国际顶级科技评论期刊《麻省理工科技评论》报道亦来云

亦来云

区块链驱动的智能万维网

国际顶级科技评论期刊《麻省理工科技评论》报道亦来云

MIT Technology Review为全球知名国际评论期刊。《麻省理工科技评论》源自麻省理工学院,是拥有118年历史的全球著名技术商业类期刊。作为全球最为著名的技术榜单之一,《麻省理工科技评论》每年进行评选的全球十大突破性技术具备极大的全球影响力和权威性。

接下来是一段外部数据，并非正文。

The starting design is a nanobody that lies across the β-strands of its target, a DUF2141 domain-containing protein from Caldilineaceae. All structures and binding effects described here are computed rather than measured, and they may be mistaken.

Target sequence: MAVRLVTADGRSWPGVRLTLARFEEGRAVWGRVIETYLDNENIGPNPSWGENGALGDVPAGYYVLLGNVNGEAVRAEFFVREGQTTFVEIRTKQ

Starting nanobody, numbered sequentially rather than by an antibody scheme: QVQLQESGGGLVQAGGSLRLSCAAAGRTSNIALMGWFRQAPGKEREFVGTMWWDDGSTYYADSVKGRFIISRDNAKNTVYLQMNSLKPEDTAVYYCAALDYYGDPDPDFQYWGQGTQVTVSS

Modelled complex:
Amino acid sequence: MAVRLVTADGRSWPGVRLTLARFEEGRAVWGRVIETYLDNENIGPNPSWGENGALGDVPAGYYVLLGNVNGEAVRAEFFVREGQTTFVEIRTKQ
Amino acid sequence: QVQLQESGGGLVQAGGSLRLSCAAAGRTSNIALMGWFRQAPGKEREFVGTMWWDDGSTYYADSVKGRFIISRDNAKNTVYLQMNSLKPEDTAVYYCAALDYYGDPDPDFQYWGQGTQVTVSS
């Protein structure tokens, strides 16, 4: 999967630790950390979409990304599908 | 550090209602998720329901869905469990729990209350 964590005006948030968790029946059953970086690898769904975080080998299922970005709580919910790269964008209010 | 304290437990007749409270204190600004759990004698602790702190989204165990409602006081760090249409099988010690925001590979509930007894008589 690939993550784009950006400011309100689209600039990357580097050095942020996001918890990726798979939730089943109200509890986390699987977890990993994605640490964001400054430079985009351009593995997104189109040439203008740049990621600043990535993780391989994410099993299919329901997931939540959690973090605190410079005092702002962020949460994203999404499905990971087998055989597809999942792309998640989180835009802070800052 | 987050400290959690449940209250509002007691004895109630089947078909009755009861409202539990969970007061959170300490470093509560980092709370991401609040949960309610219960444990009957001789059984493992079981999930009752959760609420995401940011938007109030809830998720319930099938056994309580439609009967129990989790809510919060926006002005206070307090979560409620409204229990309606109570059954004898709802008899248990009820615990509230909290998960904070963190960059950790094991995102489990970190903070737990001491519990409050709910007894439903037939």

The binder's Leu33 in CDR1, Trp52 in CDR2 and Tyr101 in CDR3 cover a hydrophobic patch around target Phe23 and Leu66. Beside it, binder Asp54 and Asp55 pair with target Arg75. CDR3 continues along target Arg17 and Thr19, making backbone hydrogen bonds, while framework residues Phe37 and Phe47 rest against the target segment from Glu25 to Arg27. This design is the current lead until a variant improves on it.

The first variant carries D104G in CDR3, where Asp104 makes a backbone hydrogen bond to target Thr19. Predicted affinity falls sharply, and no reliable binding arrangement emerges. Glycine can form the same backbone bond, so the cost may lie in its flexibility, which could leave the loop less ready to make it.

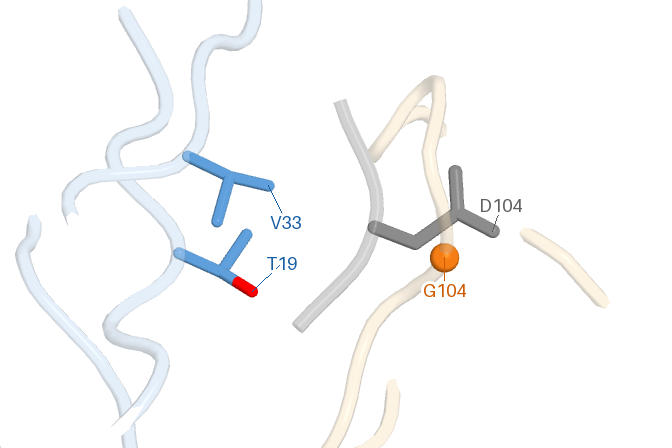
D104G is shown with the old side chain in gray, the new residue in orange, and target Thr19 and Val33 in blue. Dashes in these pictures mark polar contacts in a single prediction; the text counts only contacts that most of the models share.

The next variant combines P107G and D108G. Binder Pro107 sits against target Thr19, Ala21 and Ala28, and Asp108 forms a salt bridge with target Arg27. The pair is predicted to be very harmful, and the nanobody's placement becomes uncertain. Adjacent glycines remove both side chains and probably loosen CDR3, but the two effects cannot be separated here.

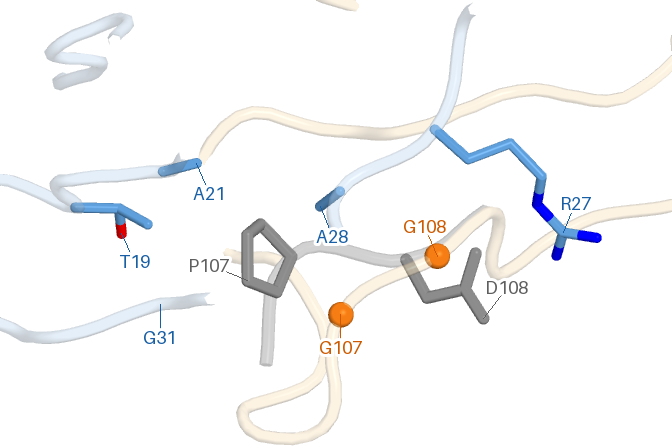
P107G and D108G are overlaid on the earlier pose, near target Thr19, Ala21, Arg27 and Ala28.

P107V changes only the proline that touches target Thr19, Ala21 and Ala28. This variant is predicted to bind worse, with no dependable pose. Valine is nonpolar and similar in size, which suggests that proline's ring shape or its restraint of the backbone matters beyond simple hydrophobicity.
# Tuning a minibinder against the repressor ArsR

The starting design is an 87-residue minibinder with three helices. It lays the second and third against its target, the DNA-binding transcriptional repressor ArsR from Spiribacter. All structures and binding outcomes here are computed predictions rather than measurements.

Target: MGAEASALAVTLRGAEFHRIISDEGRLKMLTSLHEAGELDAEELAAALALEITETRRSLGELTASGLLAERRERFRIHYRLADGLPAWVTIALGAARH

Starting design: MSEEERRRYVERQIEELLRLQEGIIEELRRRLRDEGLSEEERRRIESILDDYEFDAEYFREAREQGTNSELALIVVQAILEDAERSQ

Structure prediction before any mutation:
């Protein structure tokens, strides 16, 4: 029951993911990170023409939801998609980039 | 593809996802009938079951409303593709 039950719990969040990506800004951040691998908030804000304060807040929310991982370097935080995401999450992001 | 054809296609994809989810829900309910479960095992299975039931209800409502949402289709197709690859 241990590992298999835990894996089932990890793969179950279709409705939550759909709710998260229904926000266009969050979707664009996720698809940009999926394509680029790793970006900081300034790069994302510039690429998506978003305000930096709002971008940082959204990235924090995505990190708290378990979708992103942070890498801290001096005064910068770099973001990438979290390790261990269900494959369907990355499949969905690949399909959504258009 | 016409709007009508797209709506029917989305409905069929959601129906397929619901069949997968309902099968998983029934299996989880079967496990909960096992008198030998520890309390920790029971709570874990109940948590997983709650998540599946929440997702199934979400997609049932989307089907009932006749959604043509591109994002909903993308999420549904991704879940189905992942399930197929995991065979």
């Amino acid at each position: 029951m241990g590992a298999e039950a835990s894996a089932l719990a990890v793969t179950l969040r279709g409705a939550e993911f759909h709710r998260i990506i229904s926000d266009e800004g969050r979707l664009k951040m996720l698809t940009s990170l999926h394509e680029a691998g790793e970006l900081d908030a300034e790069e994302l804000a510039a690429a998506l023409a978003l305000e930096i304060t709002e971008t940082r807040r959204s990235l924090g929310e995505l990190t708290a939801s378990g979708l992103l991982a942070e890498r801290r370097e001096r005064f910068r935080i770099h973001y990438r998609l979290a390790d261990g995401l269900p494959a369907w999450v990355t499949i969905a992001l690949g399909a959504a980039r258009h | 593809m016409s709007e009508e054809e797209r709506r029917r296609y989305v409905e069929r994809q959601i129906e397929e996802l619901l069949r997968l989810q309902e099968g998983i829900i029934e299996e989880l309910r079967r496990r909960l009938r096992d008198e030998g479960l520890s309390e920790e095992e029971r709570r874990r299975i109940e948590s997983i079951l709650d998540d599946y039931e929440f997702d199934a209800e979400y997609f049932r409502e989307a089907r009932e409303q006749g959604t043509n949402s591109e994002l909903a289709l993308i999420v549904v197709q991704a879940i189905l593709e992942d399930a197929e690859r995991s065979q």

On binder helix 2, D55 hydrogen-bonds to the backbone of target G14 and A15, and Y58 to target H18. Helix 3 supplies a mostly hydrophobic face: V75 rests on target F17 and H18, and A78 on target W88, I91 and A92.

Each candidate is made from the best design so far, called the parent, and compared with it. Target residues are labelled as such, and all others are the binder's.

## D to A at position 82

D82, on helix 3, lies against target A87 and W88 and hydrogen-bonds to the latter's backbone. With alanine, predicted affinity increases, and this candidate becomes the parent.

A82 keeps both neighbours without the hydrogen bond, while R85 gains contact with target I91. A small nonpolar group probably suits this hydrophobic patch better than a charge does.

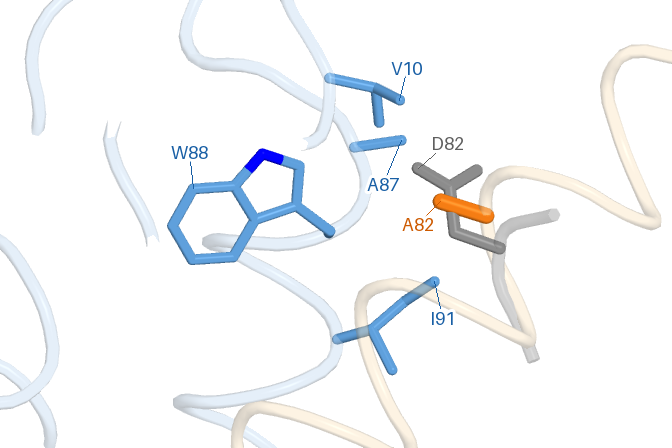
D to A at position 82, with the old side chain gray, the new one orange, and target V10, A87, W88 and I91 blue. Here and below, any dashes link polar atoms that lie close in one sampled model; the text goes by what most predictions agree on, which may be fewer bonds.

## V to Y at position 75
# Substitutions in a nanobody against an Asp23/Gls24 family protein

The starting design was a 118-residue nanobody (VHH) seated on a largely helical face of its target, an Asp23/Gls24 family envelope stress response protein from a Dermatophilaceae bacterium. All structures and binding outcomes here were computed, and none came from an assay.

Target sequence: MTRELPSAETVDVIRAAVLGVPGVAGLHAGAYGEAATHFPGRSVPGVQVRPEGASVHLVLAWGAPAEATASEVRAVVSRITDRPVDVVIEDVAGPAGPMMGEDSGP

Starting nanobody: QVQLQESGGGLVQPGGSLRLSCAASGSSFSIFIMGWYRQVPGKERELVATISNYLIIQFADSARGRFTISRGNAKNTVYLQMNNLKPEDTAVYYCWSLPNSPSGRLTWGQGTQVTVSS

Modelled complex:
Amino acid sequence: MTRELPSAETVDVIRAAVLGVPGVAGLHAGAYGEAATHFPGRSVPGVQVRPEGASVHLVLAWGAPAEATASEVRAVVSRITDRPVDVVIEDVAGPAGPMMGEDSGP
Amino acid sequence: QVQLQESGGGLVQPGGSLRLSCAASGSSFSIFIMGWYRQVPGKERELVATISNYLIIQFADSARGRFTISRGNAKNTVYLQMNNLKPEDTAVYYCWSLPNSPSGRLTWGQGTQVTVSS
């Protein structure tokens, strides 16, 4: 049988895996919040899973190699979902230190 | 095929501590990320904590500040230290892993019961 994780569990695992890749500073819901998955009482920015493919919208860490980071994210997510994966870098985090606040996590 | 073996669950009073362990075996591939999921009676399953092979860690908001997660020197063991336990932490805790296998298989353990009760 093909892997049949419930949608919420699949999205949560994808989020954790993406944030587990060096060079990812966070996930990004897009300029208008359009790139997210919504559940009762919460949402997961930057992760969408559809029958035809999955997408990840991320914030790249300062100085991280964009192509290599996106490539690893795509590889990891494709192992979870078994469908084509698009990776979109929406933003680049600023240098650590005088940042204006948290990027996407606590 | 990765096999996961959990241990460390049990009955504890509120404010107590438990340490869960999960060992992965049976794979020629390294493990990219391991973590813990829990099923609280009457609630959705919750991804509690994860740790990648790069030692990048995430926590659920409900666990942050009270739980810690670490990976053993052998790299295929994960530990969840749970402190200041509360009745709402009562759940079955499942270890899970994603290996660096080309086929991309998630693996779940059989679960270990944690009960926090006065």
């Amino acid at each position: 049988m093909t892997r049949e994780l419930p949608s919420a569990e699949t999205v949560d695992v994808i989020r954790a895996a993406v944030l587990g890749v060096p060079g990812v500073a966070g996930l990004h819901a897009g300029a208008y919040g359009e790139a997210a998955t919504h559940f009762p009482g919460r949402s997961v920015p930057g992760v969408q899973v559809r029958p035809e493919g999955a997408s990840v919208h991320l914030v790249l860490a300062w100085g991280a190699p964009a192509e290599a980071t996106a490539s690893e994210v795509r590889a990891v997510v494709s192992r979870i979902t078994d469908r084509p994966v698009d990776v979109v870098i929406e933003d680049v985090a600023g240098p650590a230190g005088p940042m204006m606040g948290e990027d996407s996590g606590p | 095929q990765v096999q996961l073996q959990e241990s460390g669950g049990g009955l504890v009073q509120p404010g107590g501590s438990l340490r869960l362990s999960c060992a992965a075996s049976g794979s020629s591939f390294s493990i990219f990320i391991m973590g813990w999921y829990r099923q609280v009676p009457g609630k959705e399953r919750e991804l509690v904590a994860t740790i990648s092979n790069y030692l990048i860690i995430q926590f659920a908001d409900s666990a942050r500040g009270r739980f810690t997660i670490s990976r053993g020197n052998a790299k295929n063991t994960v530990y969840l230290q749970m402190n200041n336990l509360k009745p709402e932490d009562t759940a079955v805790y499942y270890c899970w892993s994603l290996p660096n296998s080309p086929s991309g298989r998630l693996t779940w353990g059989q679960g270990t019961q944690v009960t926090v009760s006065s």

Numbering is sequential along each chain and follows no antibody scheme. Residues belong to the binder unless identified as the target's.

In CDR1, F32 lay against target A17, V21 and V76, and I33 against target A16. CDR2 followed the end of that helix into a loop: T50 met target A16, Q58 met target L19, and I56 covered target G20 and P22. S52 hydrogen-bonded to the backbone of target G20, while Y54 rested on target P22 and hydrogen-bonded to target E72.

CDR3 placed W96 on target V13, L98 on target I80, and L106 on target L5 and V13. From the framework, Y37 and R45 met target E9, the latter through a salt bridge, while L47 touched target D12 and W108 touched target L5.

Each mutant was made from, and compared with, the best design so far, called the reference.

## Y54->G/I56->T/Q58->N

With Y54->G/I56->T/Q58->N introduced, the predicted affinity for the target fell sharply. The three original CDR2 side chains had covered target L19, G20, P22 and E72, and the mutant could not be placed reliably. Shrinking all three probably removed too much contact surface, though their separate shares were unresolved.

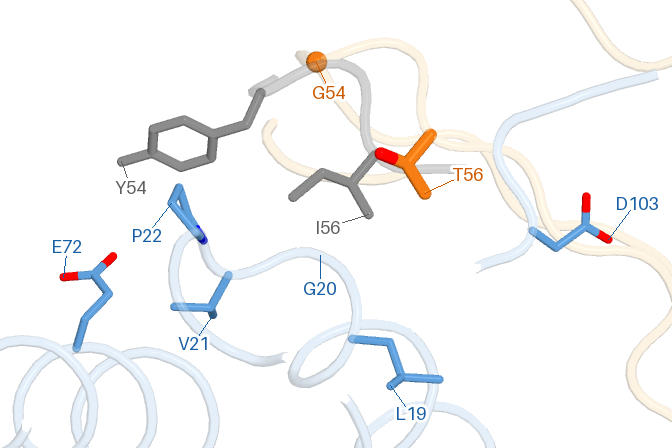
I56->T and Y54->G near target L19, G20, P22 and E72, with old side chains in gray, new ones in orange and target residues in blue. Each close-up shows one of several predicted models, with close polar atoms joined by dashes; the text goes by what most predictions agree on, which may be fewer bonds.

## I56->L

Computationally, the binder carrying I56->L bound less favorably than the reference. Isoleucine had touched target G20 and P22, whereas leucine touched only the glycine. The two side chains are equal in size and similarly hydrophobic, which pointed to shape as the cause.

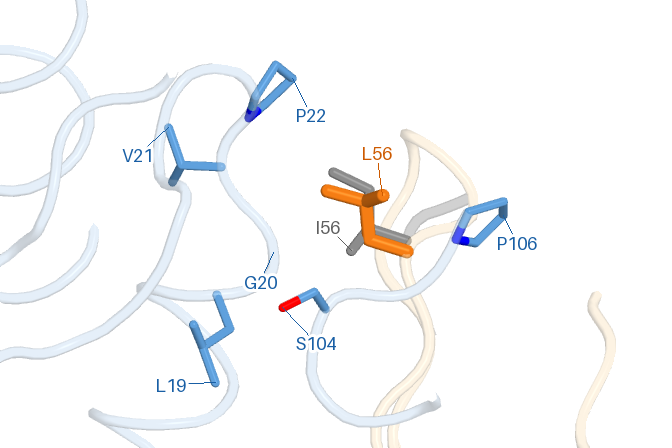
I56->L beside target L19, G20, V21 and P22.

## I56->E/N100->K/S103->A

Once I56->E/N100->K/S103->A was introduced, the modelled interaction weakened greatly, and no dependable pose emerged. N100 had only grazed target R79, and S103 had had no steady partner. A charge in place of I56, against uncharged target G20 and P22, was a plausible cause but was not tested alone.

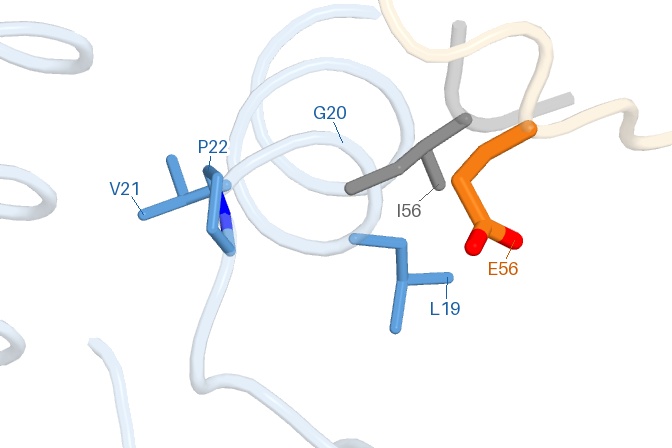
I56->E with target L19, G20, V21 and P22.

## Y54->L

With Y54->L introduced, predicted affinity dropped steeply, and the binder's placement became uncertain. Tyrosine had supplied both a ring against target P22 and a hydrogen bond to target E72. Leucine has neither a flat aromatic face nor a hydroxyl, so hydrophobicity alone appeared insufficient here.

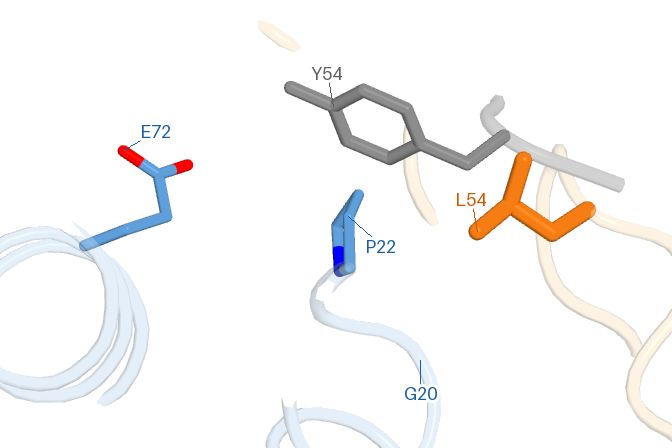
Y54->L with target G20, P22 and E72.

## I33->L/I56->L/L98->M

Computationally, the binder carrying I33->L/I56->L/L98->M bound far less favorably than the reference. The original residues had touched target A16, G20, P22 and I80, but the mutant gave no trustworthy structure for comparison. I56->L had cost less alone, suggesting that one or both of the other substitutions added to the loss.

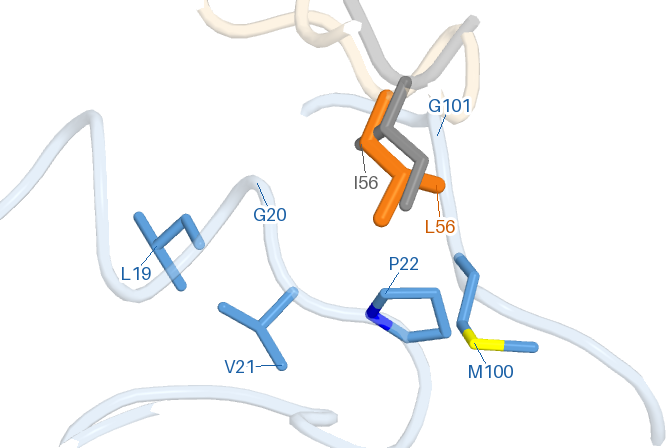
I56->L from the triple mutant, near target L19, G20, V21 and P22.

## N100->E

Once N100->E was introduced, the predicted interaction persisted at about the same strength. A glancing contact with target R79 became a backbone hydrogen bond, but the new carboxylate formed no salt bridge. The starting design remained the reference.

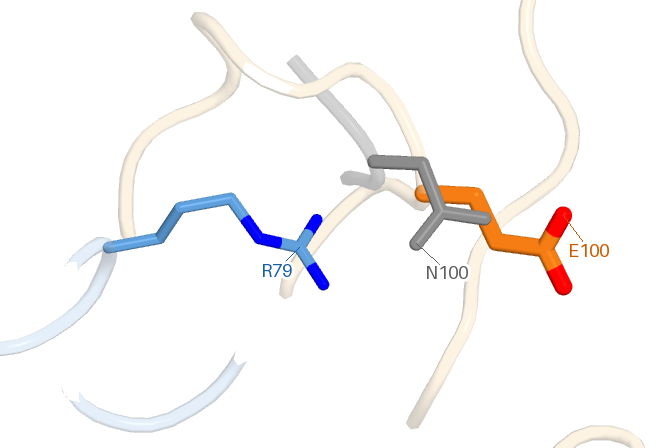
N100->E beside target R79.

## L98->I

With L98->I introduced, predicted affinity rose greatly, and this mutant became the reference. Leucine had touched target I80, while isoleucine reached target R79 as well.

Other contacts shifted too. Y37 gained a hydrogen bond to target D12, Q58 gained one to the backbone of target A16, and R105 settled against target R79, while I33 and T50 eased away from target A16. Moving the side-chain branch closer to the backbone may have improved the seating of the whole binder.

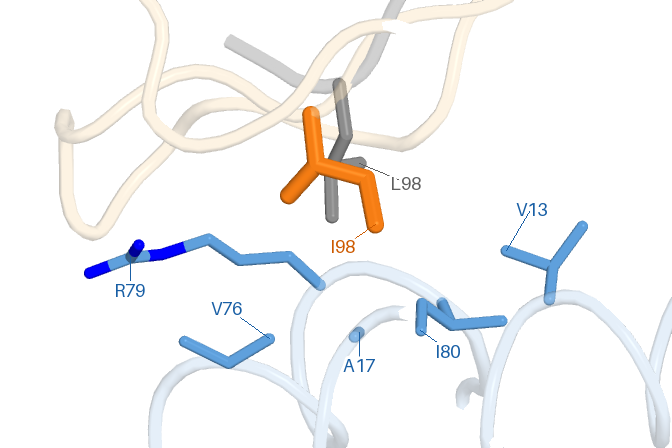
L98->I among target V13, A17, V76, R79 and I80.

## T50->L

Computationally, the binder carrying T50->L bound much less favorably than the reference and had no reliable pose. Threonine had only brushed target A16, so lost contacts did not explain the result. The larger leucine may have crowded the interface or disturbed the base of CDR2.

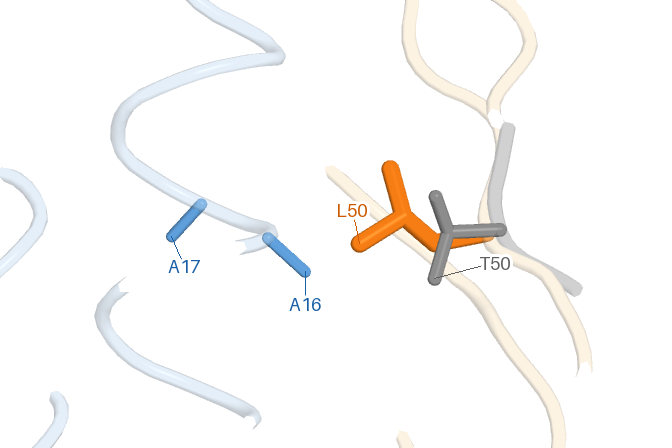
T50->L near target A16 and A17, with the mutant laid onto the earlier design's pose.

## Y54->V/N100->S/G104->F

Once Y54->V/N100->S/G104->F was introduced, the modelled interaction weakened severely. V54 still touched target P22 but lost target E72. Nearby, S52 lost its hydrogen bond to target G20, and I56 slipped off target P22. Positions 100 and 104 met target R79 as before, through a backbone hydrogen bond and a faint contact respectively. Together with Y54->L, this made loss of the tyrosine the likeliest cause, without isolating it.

MIT科技评论期刊在”Can China Contain Bitcoin?”一文中报道亦来云、及亦来云联合创始人韩锋在清华大学教授区块链课程等内容。

国际顶级科技评论期刊《麻省理工科技评论》报道亦来云

附《麻省理工科技评论》报道全文。

小编贴心的先放中文翻译英文原版可以下翻查看:

中国能否容纳比特币?

(本篇是全球著名科技媒体MIT TECH REVIEW对韩锋等中国区块链社区代表人物所做专访)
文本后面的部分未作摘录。